The direct cost of this is huge. A 2008 white paper by GreenPrint Technologies, for instance, estimated that the average employee prints 10,000 sheets of paper a year at a cost of $.06 to $.13 per sheet, for a total cost of $600 to $1,300 per employee. Multiply that by the number of office workers in a corporation and it becomes a staggering, and mostly unnecessary, sum.
But eliminating paper isn't just about cutting operating costs. Electronic publishing has numerous advantages and is an important part of any business strategy to support mobile business computing. Among the most important are:
- Electronic documents can contain live links: This is one of the primary advantages of electronic publishing beyond the cost savings, allowing readers to drill down to more detailed information on important topics.
- Electronic documents can be available to everyone who needs them instantly, regardless of the users' physical locations worldwide. Not only are electronic documents available at all corporate offices as soon as they are published, they are also available to authorized readers who are out of the office, including outside sales and support personnel and traveling executives.
- Electronic publishing ensures that everybody is using the most up-to-date copy. Documents change, and keeping paper copies up-to-date can be very demanding and simultaneously very important. This is particularly true of large “living” documents such as repair manuals. But it is also important for small, vital documents such as price lists and other sales collateral. An outside salesperson who hasn't received the latest price sheet might quote an incorrect price to a customer, creating an embarrassing situation. Because electronic publishing only maintains one, master document that all users access, updating is assured.
- Documents are more secure. Paper documents can be mishandled, lost, stolen, or purposely copied and shared with unauthorized individuals. Perhaps the most dramatic such case was a Sunday IRA bombing of a London bank office building. No one was injured, but hundreds of pages of confidential information were blown out the shattered windows to fall onto the street below. In another case that became famous during the HIPAA debates of the 1990s, the medical records of a then famous female figure skating champion involved in a one-car accident became public when an overworked nurse left the paper file on the nursing station counter, where a reporter read the skater's blood alcohol level. The personal data was front-page news the next morning.

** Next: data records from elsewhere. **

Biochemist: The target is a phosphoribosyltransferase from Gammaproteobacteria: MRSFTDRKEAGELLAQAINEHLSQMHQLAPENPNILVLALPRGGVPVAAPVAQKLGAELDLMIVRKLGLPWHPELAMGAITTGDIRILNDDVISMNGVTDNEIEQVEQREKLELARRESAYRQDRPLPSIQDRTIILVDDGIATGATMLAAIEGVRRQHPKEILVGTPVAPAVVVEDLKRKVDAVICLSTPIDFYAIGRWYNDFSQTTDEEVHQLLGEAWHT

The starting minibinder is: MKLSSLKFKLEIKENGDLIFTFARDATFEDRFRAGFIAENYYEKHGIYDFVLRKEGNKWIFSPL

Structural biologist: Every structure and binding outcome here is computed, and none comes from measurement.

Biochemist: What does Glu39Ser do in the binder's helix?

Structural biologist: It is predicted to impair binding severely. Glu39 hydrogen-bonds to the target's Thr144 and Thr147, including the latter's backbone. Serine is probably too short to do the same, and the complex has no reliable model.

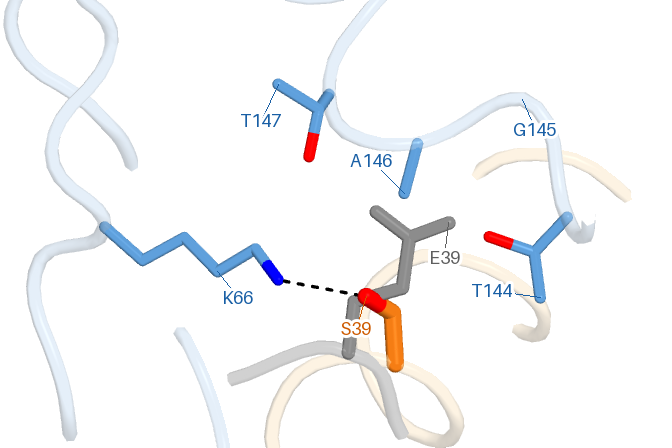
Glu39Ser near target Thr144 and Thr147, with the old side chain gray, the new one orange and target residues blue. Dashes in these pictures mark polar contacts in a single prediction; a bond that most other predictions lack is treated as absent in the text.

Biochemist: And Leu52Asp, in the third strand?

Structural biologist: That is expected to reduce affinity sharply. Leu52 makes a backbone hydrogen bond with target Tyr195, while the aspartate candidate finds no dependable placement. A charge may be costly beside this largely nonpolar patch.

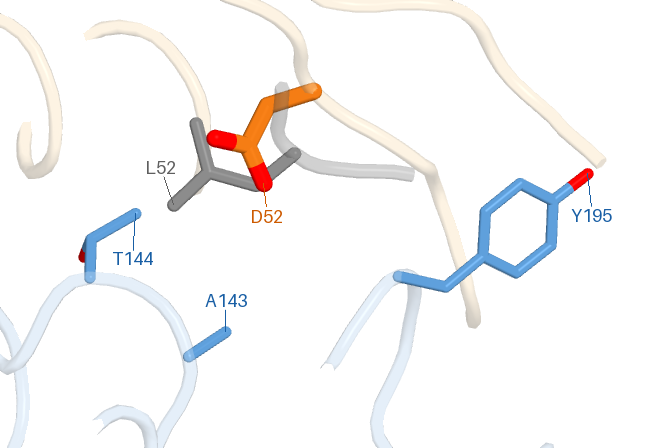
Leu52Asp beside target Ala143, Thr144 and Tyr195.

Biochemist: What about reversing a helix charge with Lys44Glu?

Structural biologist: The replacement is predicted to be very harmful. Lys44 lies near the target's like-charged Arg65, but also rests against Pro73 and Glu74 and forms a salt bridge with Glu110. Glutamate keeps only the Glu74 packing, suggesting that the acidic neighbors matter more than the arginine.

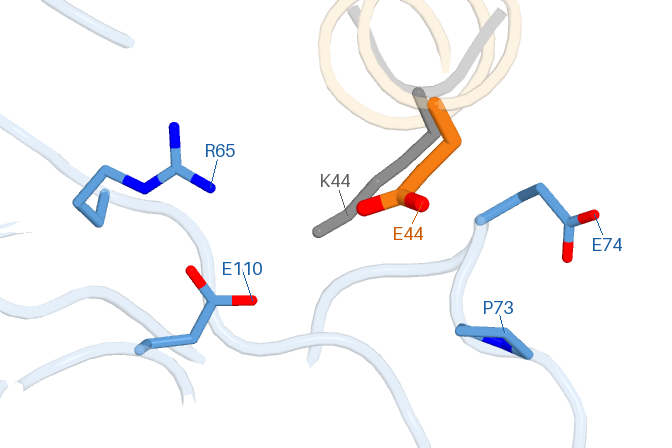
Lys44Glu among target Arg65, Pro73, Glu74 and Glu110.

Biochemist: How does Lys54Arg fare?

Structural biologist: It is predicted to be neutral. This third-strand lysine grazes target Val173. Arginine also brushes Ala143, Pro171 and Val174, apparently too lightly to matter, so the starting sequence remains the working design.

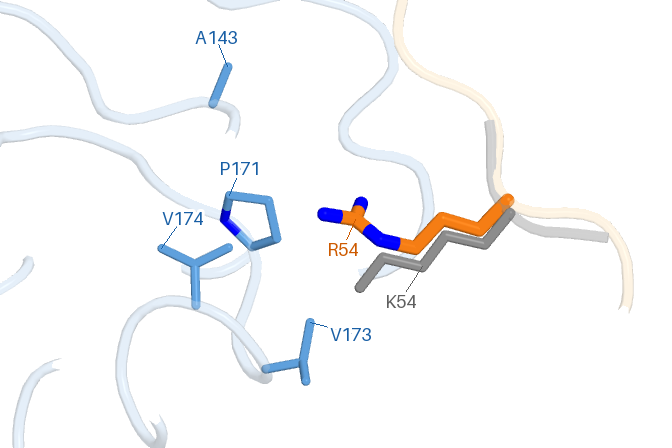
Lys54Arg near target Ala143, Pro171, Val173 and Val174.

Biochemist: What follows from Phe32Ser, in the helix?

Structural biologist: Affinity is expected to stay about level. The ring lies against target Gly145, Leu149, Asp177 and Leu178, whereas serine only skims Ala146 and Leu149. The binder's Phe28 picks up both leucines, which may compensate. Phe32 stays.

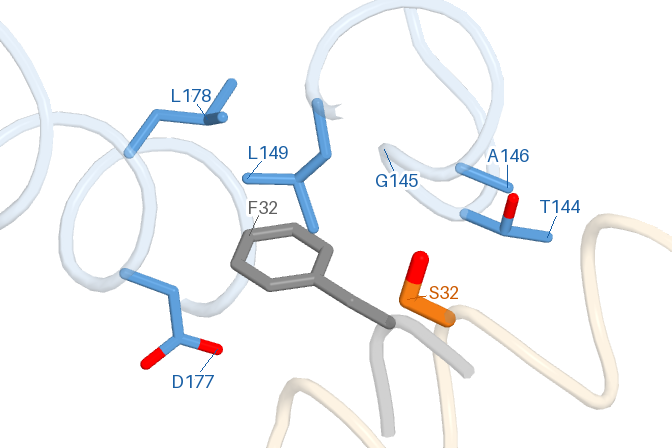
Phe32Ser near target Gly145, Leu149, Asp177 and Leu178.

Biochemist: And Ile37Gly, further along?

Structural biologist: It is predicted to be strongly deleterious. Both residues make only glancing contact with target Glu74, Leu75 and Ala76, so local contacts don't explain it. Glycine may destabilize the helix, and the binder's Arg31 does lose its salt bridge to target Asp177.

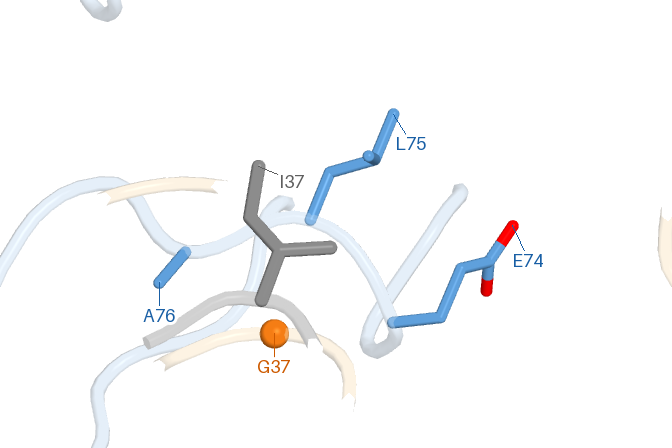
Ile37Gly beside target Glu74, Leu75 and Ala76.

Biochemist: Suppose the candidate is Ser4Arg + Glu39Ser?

- Electronic documents are parallel; paper is serial: An electronic document is available to all authorized users simultaneously. A paper copy can only be read by one person at a time. This is particularly important for documents that only have one copy, such as medical records. The location of a patient file that is on a cart somewhere in the hospital can literally be a life-and-death matter in a medical emergency.
- Electronic documents are never misfiled or lost: Because master documents never leave the database and are only viewed by or shared with users over the network, they cannot be misfiled. And strong DR can ensure that, if the system itself malfunctions, the documents can be restored quickly without loss.
And a move to electronic also has major positive environmental results. Every step in the paper lifecycle – from harvesting trees through the manufacture of paper, inks, printers and copiers, to shipping those machines and supplies to users, to the recycling or other inevitable disposal of the documents and the printers and copiers themselves – has various environment costs.
Of course the manufacture of tablet computers and other end-user devices used to read electronic documents also has environmental impacts. But in most cases these devices are used for multiple work and personal tasks starting with electronic communications, at least some of which replace physical mail, business trips, and other activities with their own environmental impacts. And even if the devices are only used to read electronic documents, if they are used frequently the environmental savings from eliminating paper more than makes up for the impact of the tablets' manufacture over the device's lifetime.
Action Item: Overall, electronic publishing has so many advantages over paper printing that companies cannot afford to ignore them. And the largest may be the opportunity to develop a comprehensive program to support tablets, which offer many other potential business benefits, across the organization, transforming the organization into a 21st century mobile enterprise.